§ What to work on: Among the entries below, find every line that has "Nudix" and pull it out.

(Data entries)
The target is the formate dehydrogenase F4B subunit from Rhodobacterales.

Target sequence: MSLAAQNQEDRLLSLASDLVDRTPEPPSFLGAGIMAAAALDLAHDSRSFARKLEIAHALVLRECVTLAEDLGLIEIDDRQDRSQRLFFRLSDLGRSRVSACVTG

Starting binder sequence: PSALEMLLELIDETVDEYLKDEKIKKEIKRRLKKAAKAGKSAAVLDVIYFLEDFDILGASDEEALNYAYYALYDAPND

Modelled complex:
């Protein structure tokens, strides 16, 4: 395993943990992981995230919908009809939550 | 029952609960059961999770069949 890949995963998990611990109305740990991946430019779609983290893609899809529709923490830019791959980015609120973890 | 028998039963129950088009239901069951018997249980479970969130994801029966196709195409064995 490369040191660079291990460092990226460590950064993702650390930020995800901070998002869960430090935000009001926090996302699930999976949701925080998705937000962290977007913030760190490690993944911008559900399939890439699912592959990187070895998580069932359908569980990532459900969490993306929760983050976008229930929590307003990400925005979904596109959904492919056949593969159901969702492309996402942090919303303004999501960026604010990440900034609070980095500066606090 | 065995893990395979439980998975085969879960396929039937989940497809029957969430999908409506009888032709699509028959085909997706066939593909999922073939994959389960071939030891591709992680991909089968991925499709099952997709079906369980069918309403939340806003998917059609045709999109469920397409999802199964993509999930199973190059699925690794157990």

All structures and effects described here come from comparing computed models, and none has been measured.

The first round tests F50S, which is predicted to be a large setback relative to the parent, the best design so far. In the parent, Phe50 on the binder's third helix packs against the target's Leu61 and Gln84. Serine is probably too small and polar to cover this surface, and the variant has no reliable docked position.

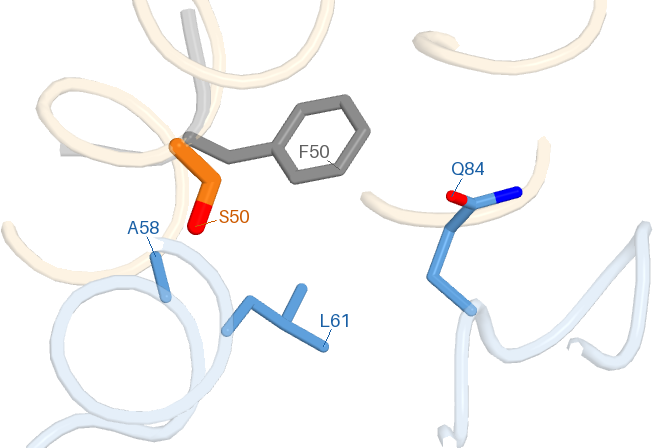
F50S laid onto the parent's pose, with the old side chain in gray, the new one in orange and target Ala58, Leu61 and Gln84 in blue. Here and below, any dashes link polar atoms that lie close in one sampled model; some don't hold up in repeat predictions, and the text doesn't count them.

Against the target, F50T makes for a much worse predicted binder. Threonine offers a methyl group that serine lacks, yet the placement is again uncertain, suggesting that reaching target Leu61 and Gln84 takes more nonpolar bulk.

--

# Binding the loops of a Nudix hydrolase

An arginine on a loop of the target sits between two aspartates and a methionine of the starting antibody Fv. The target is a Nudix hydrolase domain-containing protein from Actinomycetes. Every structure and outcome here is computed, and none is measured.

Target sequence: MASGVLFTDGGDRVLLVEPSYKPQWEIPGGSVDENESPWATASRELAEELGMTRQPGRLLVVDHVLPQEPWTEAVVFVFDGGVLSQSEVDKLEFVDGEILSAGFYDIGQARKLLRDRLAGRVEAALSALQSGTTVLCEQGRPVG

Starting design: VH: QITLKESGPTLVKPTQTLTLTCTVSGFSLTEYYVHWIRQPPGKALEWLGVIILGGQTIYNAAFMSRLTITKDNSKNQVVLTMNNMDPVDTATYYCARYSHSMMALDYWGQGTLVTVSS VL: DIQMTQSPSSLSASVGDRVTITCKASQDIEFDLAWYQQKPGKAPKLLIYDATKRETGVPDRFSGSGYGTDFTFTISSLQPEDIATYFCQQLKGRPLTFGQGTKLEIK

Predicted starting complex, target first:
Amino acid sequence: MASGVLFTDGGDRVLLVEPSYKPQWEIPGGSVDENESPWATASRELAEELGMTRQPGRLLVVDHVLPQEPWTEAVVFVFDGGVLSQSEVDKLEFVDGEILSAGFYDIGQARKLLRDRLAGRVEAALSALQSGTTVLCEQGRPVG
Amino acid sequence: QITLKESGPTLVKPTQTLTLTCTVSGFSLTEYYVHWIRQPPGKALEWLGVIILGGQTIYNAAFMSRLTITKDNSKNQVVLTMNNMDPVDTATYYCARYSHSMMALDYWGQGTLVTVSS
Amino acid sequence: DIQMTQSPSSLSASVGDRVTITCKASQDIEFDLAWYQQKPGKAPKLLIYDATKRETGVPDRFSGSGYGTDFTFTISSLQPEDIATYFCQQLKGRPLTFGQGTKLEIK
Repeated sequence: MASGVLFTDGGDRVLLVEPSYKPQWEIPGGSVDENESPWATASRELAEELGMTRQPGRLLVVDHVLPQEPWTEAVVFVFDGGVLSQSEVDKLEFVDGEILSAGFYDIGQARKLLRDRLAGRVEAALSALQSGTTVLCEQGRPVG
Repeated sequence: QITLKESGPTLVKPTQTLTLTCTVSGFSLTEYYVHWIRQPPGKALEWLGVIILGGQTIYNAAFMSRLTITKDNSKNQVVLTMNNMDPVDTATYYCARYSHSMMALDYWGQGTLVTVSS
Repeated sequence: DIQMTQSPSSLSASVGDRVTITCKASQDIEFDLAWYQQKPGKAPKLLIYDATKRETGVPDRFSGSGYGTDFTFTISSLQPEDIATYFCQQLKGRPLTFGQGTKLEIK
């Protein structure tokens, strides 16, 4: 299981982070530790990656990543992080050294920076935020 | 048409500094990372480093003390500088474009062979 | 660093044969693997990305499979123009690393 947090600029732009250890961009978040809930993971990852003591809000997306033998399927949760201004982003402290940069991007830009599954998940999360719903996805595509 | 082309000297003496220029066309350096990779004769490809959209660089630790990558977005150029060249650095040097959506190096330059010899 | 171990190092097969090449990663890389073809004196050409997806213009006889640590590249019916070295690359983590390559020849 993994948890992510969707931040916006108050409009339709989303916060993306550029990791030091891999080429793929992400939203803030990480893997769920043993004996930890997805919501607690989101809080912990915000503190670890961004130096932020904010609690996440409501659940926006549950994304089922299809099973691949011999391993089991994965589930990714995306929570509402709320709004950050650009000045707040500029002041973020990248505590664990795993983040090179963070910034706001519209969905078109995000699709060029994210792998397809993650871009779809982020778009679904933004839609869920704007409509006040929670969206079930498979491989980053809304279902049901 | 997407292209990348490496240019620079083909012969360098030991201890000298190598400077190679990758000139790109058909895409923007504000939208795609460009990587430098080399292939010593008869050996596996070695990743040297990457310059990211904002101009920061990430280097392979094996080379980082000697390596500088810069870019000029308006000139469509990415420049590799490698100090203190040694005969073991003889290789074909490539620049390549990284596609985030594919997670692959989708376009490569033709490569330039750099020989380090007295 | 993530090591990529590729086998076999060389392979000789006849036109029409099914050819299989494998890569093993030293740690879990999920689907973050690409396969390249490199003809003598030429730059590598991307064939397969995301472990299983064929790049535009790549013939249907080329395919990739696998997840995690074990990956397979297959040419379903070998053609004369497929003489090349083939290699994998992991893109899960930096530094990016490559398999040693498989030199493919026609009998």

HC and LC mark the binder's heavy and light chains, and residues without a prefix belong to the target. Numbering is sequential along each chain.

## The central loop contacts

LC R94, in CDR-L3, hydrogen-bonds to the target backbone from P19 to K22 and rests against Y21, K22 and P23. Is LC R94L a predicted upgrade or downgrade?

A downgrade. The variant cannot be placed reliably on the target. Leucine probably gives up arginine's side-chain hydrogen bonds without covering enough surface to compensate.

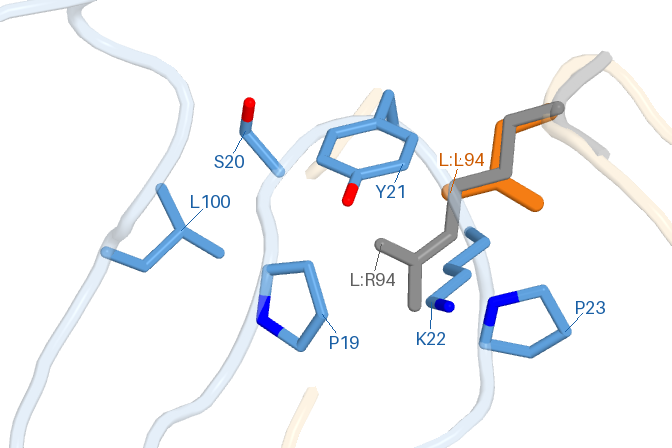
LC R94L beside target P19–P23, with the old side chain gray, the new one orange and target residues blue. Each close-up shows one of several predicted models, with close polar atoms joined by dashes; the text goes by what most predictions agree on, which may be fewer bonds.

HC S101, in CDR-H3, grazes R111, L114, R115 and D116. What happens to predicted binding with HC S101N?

§ Written response:
# Binding the loops of a Nudix hydrolase
An arginine on a loop of the target sits between two aspartates and a methionine of the starting antibody Fv. The target is a Nudix hydrolase domain-containing protein from Actinomycetes. Every structure and outcome here is computed, and none is measured.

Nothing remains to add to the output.